- **What this task involves**
The reply has to be a number alone, equal to how many lines in the entries below hold the string "ApaG".

Entries taken from a collection
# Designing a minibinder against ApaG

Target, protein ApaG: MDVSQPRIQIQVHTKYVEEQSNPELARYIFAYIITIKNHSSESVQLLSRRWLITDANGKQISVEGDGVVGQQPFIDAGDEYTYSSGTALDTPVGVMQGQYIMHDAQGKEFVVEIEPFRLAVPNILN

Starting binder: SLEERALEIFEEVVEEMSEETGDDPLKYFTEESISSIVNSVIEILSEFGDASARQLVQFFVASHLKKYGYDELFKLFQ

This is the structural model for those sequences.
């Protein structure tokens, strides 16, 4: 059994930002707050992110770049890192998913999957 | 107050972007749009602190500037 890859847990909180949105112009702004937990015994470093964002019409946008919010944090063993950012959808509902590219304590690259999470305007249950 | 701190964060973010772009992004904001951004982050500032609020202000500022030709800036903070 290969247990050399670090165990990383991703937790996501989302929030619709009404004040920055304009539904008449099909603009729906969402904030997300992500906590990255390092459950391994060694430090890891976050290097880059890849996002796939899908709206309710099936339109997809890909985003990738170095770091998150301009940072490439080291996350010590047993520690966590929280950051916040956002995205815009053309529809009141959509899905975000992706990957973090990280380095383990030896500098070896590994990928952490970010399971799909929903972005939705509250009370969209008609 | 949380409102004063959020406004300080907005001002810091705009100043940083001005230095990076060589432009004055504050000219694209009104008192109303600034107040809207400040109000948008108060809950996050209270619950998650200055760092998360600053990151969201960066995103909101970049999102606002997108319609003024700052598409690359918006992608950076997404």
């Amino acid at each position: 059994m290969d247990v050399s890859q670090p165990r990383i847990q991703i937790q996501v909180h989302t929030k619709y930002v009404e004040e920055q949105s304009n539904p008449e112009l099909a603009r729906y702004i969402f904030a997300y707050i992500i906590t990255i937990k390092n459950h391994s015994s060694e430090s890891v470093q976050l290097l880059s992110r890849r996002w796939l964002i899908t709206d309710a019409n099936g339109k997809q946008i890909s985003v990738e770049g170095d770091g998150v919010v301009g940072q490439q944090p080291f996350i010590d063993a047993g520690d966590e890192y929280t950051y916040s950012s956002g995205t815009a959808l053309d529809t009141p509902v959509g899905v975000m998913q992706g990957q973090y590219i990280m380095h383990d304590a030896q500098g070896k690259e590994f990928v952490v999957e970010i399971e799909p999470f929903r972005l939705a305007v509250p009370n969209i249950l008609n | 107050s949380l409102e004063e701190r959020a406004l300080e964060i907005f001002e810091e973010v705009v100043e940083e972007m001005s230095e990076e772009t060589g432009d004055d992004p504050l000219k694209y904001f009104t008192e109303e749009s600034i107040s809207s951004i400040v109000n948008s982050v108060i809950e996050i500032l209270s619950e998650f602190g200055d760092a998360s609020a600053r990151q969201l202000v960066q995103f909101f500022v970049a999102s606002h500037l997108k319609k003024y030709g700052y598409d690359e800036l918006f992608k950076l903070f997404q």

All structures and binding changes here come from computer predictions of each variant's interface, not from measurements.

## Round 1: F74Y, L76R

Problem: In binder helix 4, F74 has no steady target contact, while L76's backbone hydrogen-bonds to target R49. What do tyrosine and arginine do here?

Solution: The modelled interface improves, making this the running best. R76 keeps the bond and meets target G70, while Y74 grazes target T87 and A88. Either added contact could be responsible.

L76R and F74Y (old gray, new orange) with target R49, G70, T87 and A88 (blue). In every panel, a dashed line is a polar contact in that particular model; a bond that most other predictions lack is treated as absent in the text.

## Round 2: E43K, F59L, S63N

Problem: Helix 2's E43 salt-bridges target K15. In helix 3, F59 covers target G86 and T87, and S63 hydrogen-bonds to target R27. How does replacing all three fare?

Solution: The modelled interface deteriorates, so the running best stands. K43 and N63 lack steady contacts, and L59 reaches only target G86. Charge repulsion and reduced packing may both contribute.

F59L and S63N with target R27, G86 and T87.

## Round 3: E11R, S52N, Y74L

- **Solution to the exercise**
2